Annan also proposed creating a body that would replace the Geneva based Hman Rights Comission. That's great, but I can almost guarantee that countries like China will be a member of that body, and that can not, but I imagine will be tolerated.

I like the ideas for a "democracy fund" and funding to help fight AIDS and the like, but after the Oil for Food scandal, I'm not sure we can trust those within the UN to handle the money anymore.

To get to question number three, the only other reforms I see necessary (outside from scrapping the UN and starting from scratch) are to dismiss Kofi Annan, dismiss administrators both within the bureaucratic and military ranks that are found to have been involved in any wrongdoing, and completely dismatle groups involved in crimes, including UNWRA, who has been involved with terrorist groups.

Now will the reforms proposed by Kofi Annan be implemented?

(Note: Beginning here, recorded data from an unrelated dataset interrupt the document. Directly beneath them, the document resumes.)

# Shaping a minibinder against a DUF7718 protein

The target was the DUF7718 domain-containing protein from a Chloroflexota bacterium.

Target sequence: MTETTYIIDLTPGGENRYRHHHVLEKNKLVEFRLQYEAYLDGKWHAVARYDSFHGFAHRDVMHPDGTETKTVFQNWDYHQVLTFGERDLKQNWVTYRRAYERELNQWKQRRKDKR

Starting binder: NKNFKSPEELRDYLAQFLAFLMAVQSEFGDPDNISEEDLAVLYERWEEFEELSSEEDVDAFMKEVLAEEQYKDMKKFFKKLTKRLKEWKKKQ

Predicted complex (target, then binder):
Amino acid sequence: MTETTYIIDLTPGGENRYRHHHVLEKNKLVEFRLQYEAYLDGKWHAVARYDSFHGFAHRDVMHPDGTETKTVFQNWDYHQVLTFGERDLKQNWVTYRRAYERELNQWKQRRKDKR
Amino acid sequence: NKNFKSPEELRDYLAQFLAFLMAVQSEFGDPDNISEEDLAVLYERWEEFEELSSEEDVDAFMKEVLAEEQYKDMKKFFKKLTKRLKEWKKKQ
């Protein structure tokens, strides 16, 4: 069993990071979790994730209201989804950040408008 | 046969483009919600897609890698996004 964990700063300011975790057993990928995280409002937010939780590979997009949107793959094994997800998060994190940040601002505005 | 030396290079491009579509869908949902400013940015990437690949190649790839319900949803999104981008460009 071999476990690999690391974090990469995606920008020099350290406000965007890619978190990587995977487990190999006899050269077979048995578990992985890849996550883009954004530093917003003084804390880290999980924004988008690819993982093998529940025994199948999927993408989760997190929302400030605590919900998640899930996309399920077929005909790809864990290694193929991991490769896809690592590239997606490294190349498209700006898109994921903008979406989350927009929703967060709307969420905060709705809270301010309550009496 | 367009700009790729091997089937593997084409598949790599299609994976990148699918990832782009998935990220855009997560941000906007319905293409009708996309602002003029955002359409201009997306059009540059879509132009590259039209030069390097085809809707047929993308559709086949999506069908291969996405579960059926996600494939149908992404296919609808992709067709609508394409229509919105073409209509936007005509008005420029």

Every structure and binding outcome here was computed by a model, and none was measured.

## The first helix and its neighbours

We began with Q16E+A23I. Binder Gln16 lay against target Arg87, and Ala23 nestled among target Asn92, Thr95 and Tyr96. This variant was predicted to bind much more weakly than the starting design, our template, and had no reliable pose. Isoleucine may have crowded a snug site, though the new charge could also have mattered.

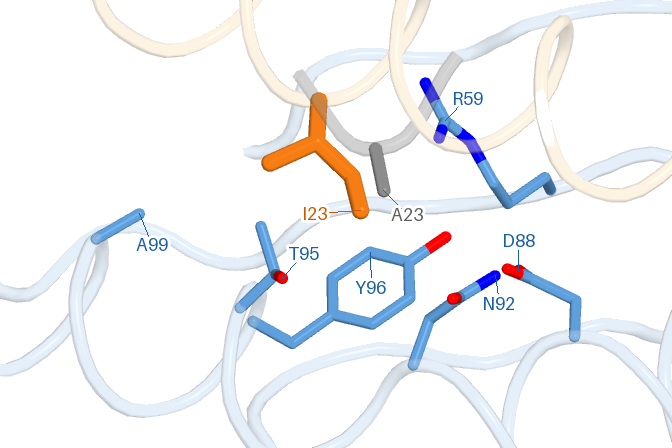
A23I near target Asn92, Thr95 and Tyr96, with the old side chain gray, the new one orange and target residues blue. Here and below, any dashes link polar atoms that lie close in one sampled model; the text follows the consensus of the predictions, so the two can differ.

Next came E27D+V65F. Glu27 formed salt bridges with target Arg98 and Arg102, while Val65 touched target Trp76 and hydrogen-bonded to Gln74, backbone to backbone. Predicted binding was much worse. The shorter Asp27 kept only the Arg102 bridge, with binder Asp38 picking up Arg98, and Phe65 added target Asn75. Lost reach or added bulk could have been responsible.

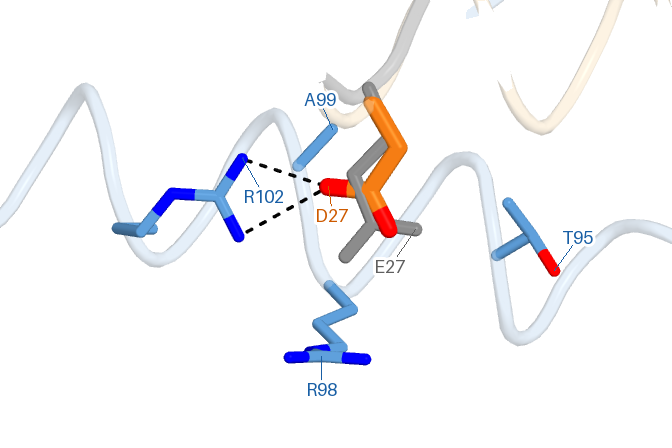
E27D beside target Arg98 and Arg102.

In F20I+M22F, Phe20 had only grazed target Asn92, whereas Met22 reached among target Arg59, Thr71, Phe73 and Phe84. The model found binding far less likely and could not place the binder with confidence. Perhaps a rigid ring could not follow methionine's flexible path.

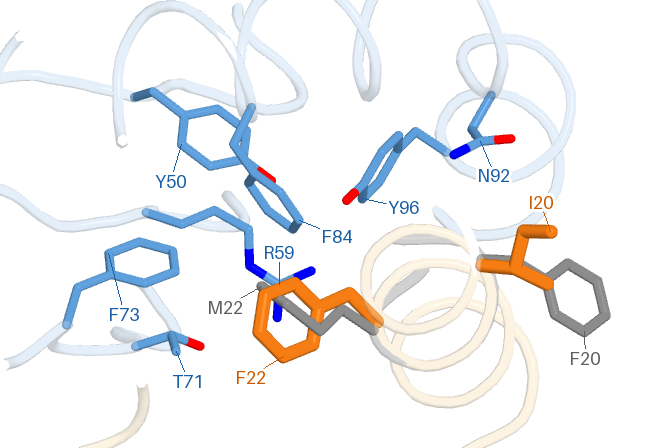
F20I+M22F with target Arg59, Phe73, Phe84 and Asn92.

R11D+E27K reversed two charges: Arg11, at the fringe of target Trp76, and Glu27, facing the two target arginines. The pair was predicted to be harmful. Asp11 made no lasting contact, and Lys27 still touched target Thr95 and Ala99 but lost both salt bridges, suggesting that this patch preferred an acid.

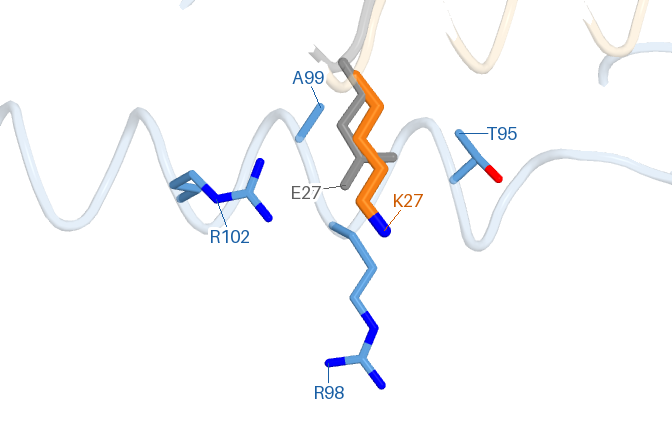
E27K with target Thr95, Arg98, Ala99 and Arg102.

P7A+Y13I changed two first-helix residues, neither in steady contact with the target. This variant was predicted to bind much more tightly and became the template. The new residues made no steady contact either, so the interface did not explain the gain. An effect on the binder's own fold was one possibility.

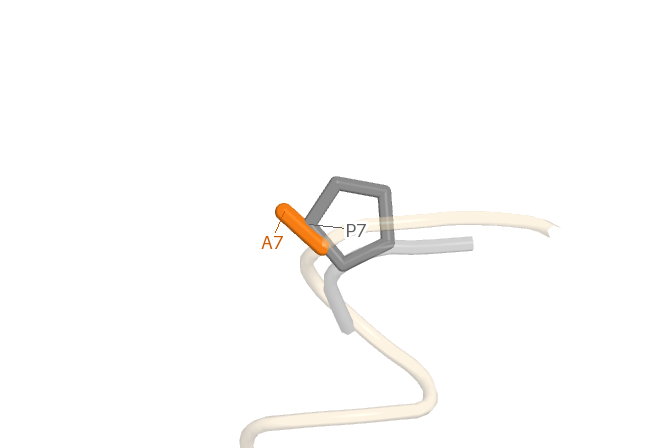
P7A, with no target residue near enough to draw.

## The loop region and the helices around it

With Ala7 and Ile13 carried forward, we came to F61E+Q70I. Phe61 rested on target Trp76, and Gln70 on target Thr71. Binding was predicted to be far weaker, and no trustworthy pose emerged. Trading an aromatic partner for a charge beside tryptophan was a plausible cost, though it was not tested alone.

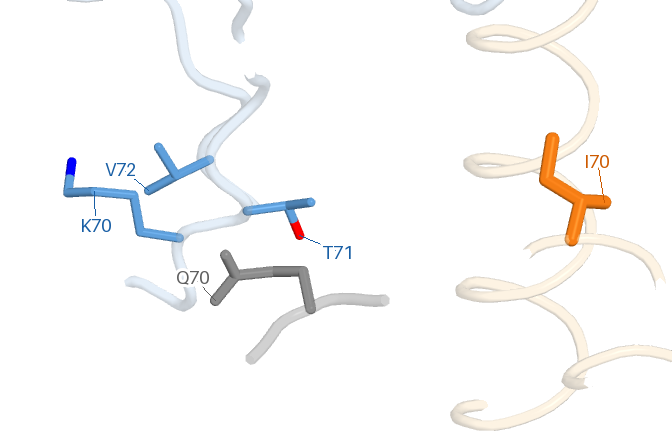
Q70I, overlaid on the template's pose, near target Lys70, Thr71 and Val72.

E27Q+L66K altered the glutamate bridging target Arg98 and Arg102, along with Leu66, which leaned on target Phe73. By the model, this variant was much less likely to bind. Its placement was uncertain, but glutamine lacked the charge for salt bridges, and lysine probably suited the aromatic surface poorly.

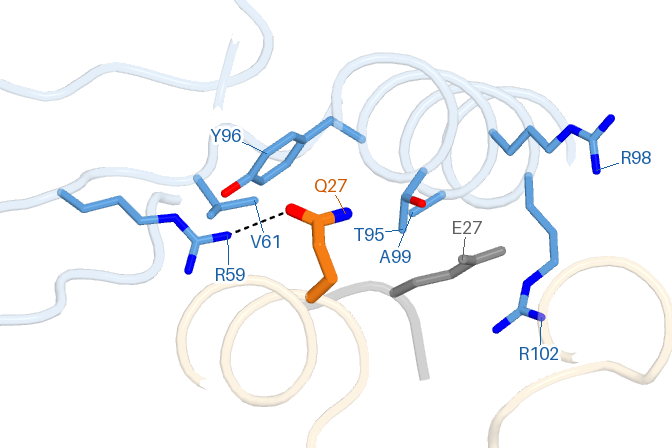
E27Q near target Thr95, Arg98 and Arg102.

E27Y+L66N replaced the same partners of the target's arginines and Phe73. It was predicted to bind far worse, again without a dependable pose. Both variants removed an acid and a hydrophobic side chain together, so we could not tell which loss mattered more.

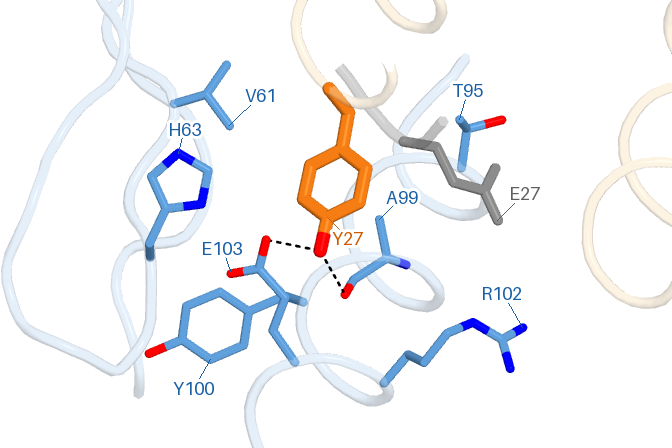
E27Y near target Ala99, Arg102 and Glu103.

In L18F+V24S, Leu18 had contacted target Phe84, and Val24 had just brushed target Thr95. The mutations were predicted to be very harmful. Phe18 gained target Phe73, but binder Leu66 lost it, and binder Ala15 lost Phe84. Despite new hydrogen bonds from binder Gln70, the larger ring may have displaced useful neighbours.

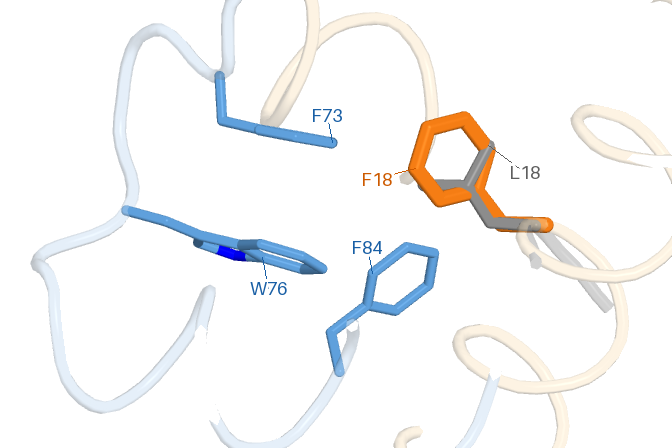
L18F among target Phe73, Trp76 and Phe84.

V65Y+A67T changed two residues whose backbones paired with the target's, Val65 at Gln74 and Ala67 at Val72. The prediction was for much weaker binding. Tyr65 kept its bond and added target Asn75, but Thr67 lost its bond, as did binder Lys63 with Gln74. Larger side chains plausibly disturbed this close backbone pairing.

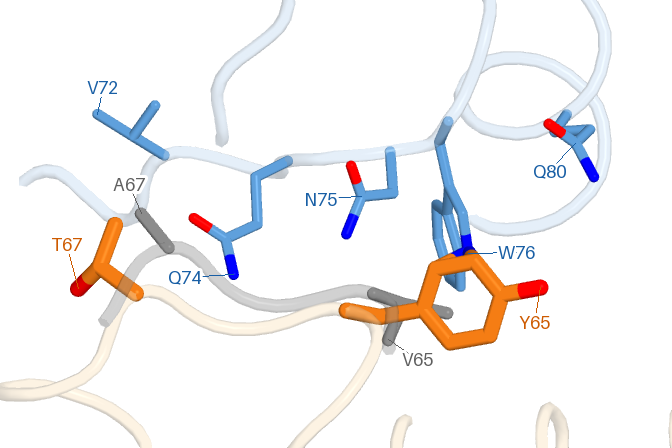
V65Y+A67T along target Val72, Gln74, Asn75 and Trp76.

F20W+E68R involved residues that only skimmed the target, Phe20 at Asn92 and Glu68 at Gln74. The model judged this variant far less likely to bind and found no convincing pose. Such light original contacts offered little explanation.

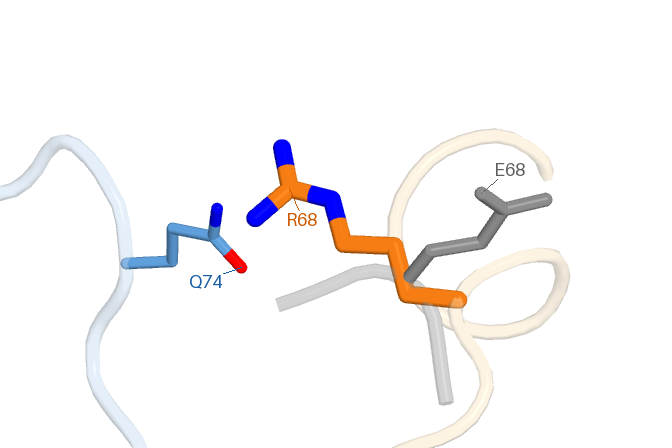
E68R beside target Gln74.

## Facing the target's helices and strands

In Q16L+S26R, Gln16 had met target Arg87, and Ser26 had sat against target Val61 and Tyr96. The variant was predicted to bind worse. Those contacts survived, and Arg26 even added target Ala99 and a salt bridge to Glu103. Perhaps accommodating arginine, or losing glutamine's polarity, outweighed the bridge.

I imagine some will, but I imagine that some will be used as the framework for future reforms.

Yet at the end of the day, I still beieve that Annan is the wrong man for proposing such ideas, and that as long as he and the corruption still permeate the UN, reforms are useless.
liberaldude81
Is the United Nations in need of structural and/or procedural reform?
Yes. of course.

If so, are the reforms outlined in Annan's report sufficient?
Yes. However expanding the Security Council to 24 members is a bit much. I believe that 8 permanent seats would be sufficient, along with 7 semi-permanent seats.
Perm. seats
Americas: US, Brazil
Europe: UK, France, Germany
Africa: Egypt or South Africa
Asia/Australia: China, Japan

If not, what other reforms are necessary?
Perhaps a revision of the Trusteeship Council. The Trusteeship Council only deal with colonies. It needs to deal with ungoverned regions.

Do you think it's likely that we will see such reforms implemented? Why or Why not?
Yes. Times are different.
Argonaut
QUOTE(turnea @ Mar 21 2005, 08:19 AM)
Well the long awaited verdict from Kofi Annan is in.
QUOTE
U.N. Secretary-General Kofi Annan presents on Monday to the 191-member General Assembly the most sweeping changes since 1945, ranging from security, development, human rights to terrorism.[...]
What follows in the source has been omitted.